Figure 4.. Sleep deprivation induces a two-fold difference in gene expression between Shank3^ΔC and wild type mice.

RNA-seq study of gene expression from prefrontal cortex obtained from adult male Shank3^ΔC and wild type mice either under control homecage conditions (HC) or following 5 hr of sleep deprivation (SD). N = 5 mice per group. (A) Principal component analysis of normalized RNA-seq data shows that sleep deprivation is the main source of variance in the data (first principal component, PC1) and genotype is the second (second principal component, PC2). Percent variance explained by each PC is shown on each axis. (B) Venn diagram showing the number of genes differentially expressed at FDR < 0.1 between Shank3^ΔC and wild type mice in either control HC conditions or after SD. (C) Heat map of average scaled gene expression for all genes in (B). K-means clustering defined three clusters based on differences in gene expression across all comparisons. Genes belonging to the MAPK pathway and involved in circadian rhythms (see Table 2) are highlighted on the right.
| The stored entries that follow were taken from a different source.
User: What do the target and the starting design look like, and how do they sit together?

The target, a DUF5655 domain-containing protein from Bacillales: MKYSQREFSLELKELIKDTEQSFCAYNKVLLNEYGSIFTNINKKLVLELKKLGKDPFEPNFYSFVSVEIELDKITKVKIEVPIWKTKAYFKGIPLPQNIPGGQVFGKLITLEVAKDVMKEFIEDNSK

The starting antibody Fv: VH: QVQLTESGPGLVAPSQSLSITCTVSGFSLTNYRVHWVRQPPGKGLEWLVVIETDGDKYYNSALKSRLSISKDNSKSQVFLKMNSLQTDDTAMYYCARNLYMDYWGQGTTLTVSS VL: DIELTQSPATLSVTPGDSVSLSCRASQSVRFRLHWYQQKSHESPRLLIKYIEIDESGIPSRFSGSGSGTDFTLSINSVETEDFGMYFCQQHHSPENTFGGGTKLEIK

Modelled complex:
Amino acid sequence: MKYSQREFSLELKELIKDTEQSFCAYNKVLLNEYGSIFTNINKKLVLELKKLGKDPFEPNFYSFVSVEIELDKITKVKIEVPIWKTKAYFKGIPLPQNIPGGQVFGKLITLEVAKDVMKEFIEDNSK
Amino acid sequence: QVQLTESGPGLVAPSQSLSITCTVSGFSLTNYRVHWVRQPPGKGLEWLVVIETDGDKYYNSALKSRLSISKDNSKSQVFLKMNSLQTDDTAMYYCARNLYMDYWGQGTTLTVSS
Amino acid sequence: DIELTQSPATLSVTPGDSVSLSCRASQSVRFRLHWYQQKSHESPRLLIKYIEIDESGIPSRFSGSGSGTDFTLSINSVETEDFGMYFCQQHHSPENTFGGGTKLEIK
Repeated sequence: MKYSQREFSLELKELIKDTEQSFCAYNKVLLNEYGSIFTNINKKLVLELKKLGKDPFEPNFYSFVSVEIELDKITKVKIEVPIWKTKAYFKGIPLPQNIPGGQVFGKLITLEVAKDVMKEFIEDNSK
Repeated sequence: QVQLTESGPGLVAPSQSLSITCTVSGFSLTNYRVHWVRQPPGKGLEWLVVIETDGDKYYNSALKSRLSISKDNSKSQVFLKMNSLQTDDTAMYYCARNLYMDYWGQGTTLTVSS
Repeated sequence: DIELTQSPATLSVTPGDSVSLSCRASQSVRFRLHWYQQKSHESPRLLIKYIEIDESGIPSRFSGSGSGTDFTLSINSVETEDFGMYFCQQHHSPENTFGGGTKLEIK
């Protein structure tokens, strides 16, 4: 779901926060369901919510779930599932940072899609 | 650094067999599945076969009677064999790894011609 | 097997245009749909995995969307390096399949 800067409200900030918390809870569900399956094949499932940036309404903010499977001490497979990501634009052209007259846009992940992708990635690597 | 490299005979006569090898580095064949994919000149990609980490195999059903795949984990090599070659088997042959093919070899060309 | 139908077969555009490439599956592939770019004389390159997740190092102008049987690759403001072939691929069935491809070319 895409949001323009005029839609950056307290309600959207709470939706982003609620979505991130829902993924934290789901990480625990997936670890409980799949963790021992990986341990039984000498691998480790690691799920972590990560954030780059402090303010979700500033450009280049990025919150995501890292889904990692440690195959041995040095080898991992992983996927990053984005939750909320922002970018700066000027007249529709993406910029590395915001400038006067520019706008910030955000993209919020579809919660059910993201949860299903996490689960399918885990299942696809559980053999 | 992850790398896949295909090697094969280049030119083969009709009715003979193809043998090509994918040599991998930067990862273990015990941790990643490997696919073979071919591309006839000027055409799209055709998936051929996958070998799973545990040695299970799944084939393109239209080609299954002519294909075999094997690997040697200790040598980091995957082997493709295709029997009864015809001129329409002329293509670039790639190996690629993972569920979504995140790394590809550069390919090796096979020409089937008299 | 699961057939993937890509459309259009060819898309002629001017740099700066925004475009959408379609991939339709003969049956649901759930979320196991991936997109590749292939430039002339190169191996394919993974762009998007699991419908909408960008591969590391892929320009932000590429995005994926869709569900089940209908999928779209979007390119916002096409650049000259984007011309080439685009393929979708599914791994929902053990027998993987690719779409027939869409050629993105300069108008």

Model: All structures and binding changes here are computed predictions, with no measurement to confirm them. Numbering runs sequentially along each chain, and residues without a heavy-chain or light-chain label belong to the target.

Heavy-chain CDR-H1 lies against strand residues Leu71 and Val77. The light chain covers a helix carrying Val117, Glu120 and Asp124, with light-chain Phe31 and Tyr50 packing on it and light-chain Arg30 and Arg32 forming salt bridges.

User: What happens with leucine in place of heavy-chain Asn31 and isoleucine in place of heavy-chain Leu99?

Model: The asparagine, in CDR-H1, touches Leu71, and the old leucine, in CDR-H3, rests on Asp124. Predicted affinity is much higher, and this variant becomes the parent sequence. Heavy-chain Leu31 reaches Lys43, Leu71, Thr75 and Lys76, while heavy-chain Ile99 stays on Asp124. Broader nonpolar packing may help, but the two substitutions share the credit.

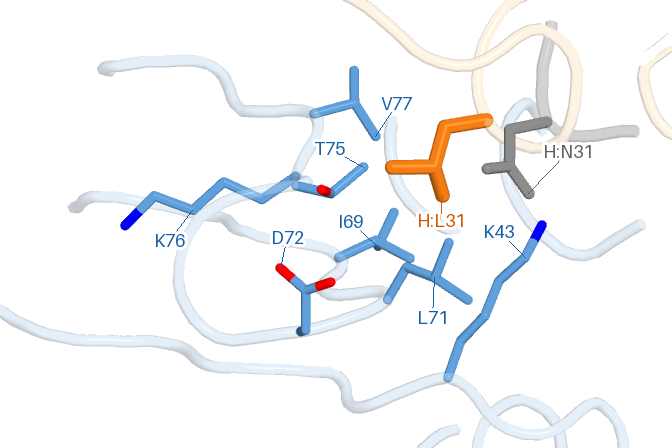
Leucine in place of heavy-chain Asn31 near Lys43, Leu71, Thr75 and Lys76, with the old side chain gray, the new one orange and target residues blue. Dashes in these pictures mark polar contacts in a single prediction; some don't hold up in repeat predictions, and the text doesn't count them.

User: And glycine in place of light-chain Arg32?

Figure 4—figure supplement 1.. Recovery of positive control genes regulated by sleep deprivation.

Volcano plot of differential expression (−log10 P-value versus log2 fold change) caused by sleep deprivation in wild type animals (HC5 vs SD5). Genes with an FDR < 0.05 are highlighted in black. Positive controls (obtained from Gerstner et al., 2016) as described in the Materials and methods) are highlighted in red. Our RNA-seq analysis is able to detect 78% (454) of the 579 positive control genes obtained by microarrays as differentially expressed at FDR < 0.05.

Figure 5.. Shank3^∆C mice show disruption of running wheel activity in constant darkness.

Representative actograms and periodograms for two wild type and two Shank3^∆C mice. Mice were entrained to a 12:12 hr light:dark cycle (LD, 559 ± 4 : 0 ± 0 lux) for two weeks prior to 3 weeks constant darkness (DD, 0 ± 0 lux). Gray shading is representative of the dark period. (A) Actograms for two wild type mice. (B) Corresponding periodograms for wild type mice. (C) Actograms for two Shank3^∆C mice. (D) Corresponding periodograms for Shank3^∆C mice.

Figure 5—figure supplement 1.. Actograms for all wild type and Shank3^∆C mice.

Mice were entrained to a 12:12 hr light:dark cycle (LD, 559 ± 4 : 0 ± 0 lux) for two weeks prior to 3 weeks constant darkness (DD, 0 ± 0 lux). Gray shading is representative of the dark period. (A) Actograms for wild type mice (n = 8). (B) Actograms for Shank3^∆C mice (n = 7).